# [TASK PROMPT]
When you reach the line with "G103K near target" in the records below, begin transcribing exactly and continue up to and including the line with "F54Y among target D13, S16, V34 and T36.", leaving out every picture.

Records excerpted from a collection
# # # #

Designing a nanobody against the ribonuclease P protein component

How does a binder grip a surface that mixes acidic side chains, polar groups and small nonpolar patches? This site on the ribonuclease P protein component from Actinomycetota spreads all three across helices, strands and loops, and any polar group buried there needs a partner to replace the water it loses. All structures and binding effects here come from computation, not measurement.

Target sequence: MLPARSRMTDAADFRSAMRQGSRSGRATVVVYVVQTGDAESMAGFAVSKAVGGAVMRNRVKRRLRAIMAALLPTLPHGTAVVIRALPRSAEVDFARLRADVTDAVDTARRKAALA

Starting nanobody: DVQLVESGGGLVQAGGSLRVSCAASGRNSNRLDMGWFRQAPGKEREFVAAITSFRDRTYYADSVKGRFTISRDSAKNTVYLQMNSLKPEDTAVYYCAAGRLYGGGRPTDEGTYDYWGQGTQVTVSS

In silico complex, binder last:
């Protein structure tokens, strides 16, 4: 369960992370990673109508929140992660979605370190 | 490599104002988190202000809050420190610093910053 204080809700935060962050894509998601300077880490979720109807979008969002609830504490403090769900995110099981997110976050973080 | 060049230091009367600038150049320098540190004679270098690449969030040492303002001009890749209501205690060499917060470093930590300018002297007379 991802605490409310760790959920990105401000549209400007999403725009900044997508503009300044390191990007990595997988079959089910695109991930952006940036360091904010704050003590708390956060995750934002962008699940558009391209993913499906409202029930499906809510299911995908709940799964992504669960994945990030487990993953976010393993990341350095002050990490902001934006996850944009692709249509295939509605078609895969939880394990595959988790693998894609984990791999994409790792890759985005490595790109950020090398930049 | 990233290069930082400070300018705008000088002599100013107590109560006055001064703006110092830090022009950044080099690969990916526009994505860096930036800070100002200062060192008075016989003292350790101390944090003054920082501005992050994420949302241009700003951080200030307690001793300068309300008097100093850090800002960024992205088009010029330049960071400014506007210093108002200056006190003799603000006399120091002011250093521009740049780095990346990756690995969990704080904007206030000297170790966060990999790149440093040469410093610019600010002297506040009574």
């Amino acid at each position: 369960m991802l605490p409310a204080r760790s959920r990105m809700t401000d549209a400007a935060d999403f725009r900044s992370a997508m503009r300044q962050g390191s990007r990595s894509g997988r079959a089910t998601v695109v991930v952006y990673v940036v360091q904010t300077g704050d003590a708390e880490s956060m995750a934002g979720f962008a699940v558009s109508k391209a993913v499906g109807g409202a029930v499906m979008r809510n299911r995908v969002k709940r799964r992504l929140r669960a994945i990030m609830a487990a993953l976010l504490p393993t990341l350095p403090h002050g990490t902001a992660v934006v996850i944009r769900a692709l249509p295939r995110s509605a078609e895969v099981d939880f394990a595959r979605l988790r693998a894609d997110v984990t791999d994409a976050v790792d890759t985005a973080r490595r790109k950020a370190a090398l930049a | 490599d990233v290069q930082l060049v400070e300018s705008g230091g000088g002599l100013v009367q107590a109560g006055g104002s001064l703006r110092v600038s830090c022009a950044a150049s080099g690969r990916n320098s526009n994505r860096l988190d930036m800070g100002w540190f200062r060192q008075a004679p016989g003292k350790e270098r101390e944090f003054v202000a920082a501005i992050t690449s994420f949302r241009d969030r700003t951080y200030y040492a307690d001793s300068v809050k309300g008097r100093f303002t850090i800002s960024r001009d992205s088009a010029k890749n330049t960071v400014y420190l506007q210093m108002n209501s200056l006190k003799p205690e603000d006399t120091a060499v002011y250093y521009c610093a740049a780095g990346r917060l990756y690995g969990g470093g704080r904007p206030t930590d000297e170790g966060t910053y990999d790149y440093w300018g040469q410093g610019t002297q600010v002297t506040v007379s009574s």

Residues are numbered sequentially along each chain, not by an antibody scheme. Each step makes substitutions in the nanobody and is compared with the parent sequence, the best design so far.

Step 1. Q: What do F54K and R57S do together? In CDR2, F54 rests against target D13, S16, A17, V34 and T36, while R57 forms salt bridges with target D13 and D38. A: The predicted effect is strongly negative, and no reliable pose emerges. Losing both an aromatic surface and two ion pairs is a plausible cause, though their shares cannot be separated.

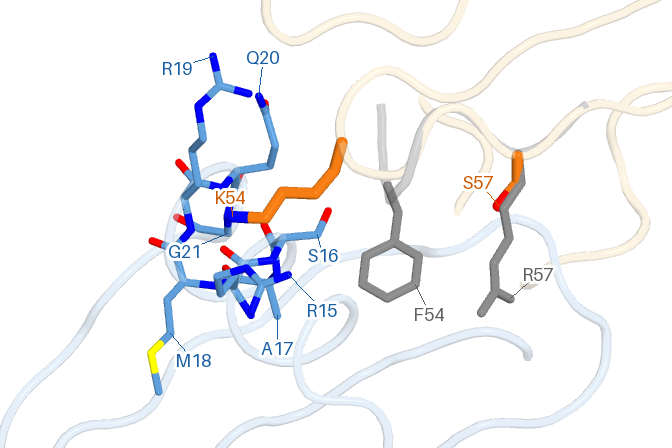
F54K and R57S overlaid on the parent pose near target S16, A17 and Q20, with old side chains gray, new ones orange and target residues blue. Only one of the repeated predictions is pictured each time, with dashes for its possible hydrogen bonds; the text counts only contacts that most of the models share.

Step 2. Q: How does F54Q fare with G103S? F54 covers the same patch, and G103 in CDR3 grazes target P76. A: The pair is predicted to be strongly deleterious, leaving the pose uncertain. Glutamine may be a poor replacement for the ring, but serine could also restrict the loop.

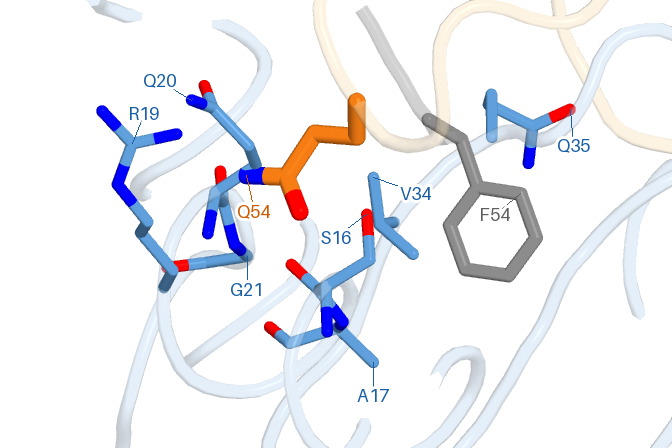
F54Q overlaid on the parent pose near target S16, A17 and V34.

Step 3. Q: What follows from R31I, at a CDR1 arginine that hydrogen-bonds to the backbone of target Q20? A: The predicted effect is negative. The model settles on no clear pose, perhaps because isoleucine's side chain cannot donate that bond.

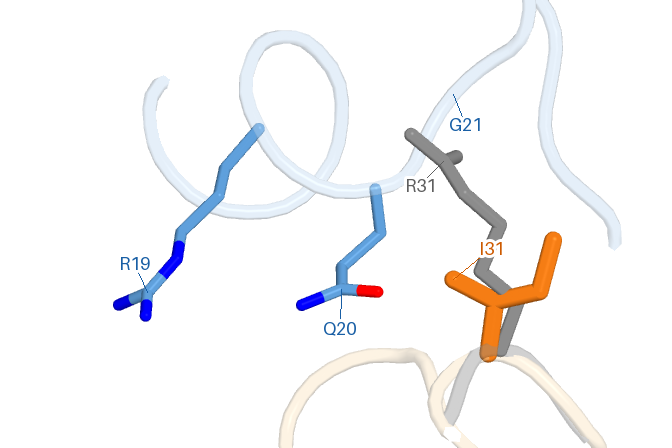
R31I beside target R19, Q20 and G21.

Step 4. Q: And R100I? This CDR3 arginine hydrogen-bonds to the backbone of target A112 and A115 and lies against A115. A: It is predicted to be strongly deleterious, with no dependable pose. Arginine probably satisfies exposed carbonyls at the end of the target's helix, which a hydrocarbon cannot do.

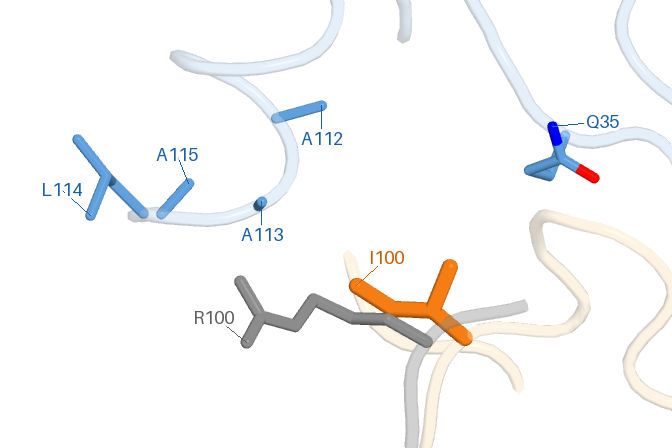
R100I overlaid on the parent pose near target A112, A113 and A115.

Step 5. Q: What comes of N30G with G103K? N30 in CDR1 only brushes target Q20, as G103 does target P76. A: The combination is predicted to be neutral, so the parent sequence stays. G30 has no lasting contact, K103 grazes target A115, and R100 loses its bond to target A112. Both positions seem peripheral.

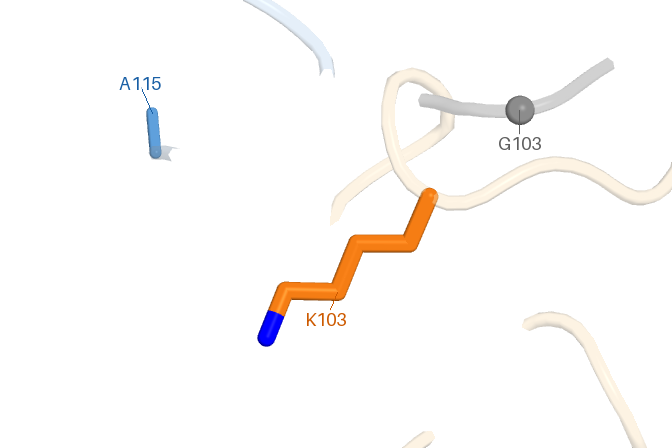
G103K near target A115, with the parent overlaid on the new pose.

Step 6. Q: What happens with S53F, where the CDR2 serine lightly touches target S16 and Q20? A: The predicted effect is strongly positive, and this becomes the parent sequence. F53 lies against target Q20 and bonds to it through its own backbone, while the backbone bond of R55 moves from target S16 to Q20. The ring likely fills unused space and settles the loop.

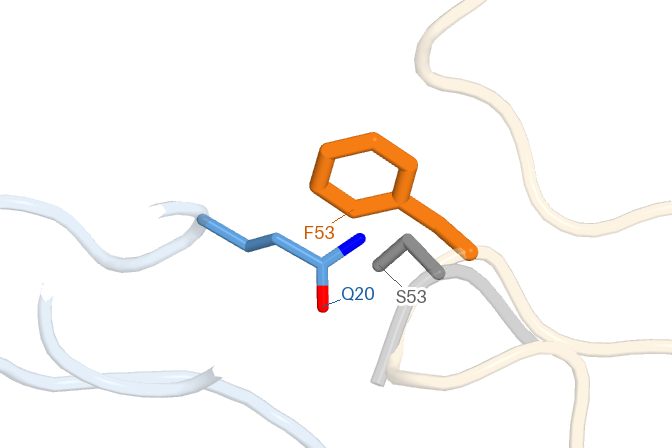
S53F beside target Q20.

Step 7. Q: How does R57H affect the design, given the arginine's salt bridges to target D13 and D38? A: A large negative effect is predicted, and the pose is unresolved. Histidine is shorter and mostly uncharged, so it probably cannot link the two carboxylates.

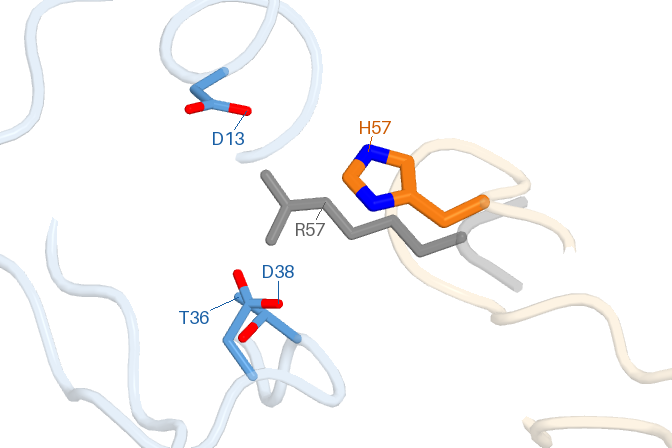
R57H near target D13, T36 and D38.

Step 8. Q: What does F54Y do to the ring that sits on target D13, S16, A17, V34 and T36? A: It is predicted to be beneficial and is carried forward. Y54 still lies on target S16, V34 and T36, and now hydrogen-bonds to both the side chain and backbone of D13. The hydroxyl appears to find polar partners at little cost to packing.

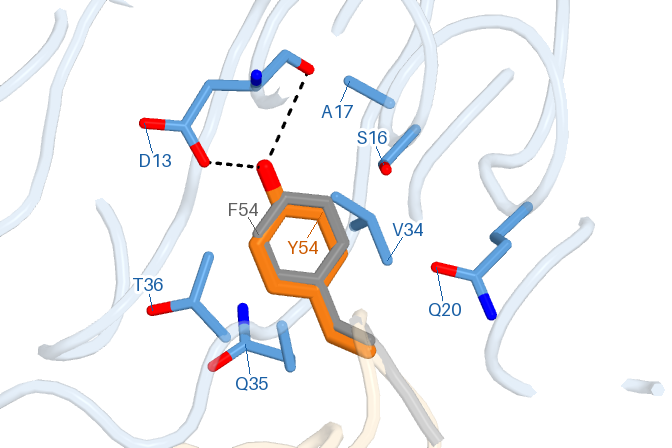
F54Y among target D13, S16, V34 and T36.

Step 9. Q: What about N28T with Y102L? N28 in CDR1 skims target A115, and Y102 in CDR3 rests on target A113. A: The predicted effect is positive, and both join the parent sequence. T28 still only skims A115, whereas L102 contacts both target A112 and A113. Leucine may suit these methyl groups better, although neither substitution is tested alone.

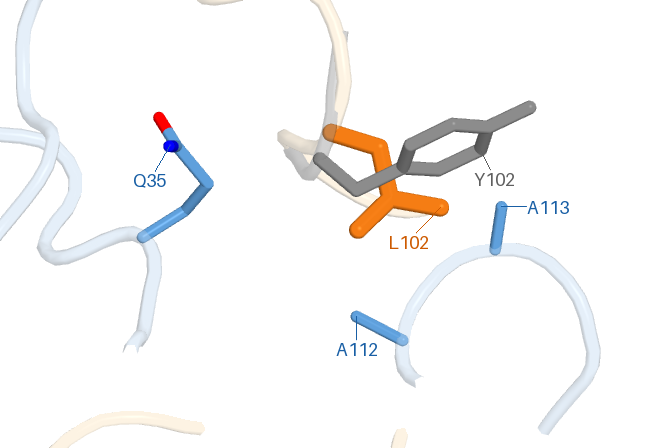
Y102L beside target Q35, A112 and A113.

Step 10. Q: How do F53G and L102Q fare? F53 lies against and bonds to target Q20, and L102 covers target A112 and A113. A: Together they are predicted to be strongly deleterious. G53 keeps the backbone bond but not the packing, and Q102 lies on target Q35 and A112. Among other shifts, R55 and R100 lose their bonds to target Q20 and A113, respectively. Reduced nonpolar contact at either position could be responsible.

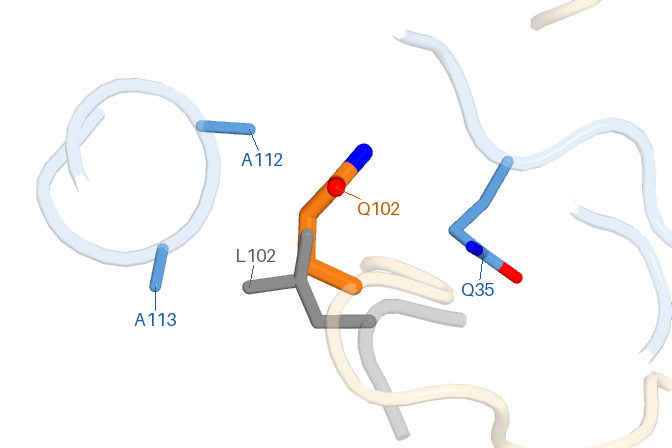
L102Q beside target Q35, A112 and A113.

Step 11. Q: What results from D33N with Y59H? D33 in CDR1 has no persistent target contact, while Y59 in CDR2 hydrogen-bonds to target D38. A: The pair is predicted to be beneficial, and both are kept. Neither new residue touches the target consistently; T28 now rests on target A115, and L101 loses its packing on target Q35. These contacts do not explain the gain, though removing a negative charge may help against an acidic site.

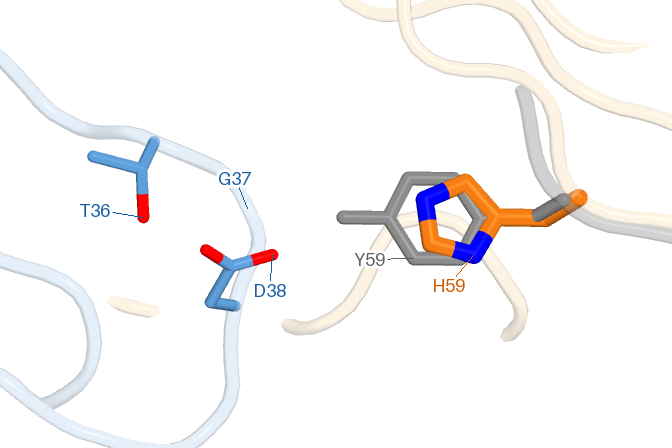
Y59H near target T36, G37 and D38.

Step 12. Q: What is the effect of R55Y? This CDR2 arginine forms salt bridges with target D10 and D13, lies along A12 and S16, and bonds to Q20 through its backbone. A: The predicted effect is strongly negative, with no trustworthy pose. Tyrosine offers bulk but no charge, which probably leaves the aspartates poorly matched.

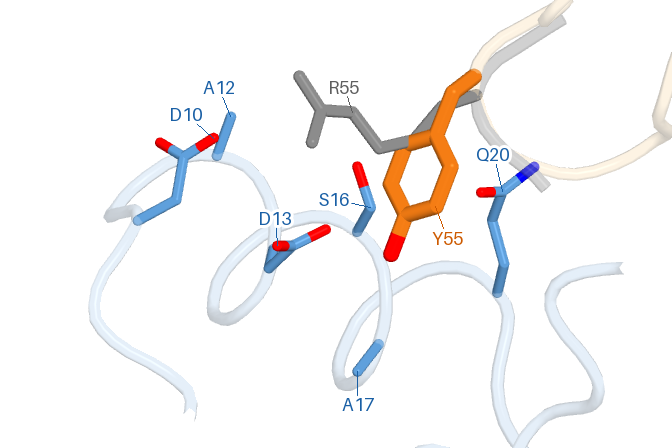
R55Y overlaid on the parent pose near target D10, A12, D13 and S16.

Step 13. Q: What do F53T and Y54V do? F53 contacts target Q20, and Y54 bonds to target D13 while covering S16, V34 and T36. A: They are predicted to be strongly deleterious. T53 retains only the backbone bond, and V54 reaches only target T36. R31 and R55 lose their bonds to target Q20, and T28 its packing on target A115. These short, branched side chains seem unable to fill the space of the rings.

# # # #

# [RESPONSE AREA]
G103K near target A115, with the parent overlaid on the new pose.

Step 6. Q: What happens with S53F, where the CDR2 serine lightly touches target S16 and Q20? A: The predicted effect is strongly positive, and this becomes the parent sequence. F53 lies against target Q20 and bonds to it through its own backbone, while the backbone bond of R55 moves from target S16 to Q20. The ring likely fills unused space and settles the loop.

S53F beside target Q20.

Step 7. Q: How does R57H affect the design, given the arginine's salt bridges to target D13 and D38? A: A large negative effect is predicted, and the pose is unresolved. Histidine is shorter and mostly uncharged, so it probably cannot link the two carboxylates.

R57H near target D13, T36 and D38.

Step 8. Q: What does F54Y do to the ring that sits on target D13, S16, A17, V34 and T36? A: It is predicted to be beneficial and is carried forward. Y54 still lies on target S16, V34 and T36, and now hydrogen-bonds to both the side chain and backbone of D13. The hydroxyl appears to find polar partners at little cost to packing.

F54Y among target D13, S16, V34 and T36.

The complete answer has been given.